▸ **AIM OF THE EXERCISE**:
Copy out all lines bearing the word "binding" from the listing below.

▸ **EXERCISE INPUTS**:

-*-*-

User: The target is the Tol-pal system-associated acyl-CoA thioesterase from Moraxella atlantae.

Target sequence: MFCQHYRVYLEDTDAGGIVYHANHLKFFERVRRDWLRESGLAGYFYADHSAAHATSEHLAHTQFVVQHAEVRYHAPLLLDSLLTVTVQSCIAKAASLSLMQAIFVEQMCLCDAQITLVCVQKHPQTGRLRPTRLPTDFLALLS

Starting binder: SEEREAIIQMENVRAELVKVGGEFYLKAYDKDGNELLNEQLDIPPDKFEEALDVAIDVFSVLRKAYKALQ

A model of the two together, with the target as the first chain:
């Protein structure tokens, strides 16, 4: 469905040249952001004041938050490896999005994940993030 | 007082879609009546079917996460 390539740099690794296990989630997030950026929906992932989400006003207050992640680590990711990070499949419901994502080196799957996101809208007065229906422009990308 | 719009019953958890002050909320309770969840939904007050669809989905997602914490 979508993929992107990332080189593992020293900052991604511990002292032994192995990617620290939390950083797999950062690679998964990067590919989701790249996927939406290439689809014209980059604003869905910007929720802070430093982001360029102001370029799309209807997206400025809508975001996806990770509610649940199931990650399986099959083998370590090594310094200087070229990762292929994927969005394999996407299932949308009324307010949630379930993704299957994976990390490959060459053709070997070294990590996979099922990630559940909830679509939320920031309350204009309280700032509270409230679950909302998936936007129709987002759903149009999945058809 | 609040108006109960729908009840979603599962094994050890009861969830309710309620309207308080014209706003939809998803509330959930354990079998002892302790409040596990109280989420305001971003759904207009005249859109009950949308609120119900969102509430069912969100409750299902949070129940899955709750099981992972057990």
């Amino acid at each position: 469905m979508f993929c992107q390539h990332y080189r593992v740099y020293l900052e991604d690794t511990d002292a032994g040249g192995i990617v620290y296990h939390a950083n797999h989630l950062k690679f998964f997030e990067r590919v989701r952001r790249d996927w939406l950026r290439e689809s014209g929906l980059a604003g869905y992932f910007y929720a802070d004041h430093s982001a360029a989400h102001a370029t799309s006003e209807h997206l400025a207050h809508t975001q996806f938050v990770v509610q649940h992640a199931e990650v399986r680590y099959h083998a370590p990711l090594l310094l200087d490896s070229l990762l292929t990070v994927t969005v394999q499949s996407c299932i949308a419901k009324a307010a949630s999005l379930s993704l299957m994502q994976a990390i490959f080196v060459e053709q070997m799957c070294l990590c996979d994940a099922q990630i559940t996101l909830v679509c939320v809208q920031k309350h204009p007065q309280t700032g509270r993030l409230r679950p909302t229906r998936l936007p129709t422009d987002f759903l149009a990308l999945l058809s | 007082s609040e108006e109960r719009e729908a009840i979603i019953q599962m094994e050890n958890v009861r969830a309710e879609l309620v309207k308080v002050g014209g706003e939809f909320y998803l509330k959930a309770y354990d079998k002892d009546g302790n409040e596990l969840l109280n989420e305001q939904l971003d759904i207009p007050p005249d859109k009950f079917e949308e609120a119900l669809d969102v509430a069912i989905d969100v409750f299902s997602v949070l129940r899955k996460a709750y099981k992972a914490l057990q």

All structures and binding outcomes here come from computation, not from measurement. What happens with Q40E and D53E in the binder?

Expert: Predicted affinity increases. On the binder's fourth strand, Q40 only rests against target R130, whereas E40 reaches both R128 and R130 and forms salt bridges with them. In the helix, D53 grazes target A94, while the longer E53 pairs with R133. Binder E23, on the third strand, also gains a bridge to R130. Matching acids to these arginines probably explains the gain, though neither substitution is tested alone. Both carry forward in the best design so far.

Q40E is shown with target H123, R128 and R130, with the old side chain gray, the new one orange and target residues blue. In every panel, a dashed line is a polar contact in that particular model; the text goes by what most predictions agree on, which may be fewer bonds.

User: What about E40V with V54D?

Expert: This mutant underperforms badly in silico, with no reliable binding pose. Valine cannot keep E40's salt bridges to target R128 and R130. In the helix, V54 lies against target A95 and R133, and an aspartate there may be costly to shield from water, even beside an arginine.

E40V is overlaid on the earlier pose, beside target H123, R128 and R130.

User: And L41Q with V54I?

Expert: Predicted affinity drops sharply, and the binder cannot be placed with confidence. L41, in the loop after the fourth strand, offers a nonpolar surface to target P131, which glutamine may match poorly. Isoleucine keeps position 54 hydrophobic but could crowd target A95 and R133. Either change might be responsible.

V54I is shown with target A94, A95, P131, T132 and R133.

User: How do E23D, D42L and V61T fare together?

-*-*-

▸ **FINAL ANSWER**:
All structures and binding outcomes here come from computation, not from measurement. What happens with Q40E and D53E in the binder?
Expert: This mutant underperforms badly in silico, with no reliable binding pose. Valine cannot keep E40's salt bridges to target R128 and R130. In the helix, V54 lies against target A95 and R133, and an aspartate there may be costly to shield from water, even beside an arginine.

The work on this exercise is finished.